Extracted data entries –
/---

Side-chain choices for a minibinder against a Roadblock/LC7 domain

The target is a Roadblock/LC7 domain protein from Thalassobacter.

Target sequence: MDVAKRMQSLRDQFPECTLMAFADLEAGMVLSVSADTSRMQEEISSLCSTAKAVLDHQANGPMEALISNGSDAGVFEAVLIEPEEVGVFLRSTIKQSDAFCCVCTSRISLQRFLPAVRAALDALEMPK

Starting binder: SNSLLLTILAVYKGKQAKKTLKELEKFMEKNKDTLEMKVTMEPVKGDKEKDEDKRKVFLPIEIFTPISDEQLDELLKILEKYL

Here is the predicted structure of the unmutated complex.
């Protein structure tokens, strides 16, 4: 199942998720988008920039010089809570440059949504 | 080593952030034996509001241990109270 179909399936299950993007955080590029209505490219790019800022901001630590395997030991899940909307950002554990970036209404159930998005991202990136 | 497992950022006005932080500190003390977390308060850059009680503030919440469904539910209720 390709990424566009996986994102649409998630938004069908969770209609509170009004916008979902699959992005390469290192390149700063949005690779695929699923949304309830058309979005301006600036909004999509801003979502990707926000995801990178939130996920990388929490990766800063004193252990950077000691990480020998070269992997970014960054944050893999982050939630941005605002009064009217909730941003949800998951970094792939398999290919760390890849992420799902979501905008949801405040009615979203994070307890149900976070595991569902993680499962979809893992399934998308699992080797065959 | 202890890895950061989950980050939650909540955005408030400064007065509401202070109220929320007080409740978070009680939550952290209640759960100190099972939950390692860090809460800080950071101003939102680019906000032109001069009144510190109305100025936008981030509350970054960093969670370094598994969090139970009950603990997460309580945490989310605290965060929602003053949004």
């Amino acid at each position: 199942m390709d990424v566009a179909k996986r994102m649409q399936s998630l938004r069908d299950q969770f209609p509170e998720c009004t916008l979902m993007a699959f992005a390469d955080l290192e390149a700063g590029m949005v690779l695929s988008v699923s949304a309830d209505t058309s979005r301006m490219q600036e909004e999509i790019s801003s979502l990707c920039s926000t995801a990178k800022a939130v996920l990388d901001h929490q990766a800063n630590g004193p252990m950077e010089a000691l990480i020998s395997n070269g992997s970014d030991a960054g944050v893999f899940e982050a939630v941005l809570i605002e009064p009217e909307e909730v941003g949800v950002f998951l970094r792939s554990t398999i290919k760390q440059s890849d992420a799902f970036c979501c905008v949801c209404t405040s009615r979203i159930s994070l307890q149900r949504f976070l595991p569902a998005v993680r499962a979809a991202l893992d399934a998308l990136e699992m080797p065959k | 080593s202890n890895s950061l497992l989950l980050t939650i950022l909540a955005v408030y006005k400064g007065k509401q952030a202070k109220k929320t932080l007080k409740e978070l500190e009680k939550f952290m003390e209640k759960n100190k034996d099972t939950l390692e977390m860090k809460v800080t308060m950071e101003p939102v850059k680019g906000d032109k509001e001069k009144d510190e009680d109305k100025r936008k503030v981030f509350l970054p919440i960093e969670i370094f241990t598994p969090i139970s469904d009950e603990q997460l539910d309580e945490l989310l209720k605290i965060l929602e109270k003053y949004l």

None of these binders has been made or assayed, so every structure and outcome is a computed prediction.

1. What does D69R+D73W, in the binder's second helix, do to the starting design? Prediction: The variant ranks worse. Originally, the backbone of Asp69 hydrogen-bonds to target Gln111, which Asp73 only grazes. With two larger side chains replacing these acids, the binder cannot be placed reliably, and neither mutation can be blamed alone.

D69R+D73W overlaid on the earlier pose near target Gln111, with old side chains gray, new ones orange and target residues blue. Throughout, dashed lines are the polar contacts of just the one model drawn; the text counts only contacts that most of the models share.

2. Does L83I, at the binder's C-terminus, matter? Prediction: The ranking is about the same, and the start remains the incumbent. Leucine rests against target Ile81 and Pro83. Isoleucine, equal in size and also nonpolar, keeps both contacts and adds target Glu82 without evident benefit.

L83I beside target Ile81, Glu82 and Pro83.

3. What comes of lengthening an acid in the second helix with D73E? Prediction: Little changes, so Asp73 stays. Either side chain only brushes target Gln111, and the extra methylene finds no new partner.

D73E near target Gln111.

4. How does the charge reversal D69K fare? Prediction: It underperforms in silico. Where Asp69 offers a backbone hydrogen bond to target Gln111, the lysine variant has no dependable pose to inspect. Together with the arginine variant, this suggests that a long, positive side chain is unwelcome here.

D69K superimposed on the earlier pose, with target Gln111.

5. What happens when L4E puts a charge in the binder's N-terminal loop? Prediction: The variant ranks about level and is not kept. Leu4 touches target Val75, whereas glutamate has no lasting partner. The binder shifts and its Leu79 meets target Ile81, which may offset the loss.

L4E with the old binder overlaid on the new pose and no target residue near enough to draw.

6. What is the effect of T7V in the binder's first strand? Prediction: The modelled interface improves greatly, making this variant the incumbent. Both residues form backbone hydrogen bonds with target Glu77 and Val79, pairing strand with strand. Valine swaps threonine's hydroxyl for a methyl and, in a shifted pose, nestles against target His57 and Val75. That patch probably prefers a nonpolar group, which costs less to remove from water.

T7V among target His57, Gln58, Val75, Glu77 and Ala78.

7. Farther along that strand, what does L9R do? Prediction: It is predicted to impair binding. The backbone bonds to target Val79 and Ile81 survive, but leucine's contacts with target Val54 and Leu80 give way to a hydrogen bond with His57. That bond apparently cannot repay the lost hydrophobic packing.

\---

Please show every line of the entries above that contains the word "Roadblock".

Side-chain choices for a minibinder against a Roadblock/LC7 domain
The target is a Roadblock/LC7 domain protein from Thalassobacter.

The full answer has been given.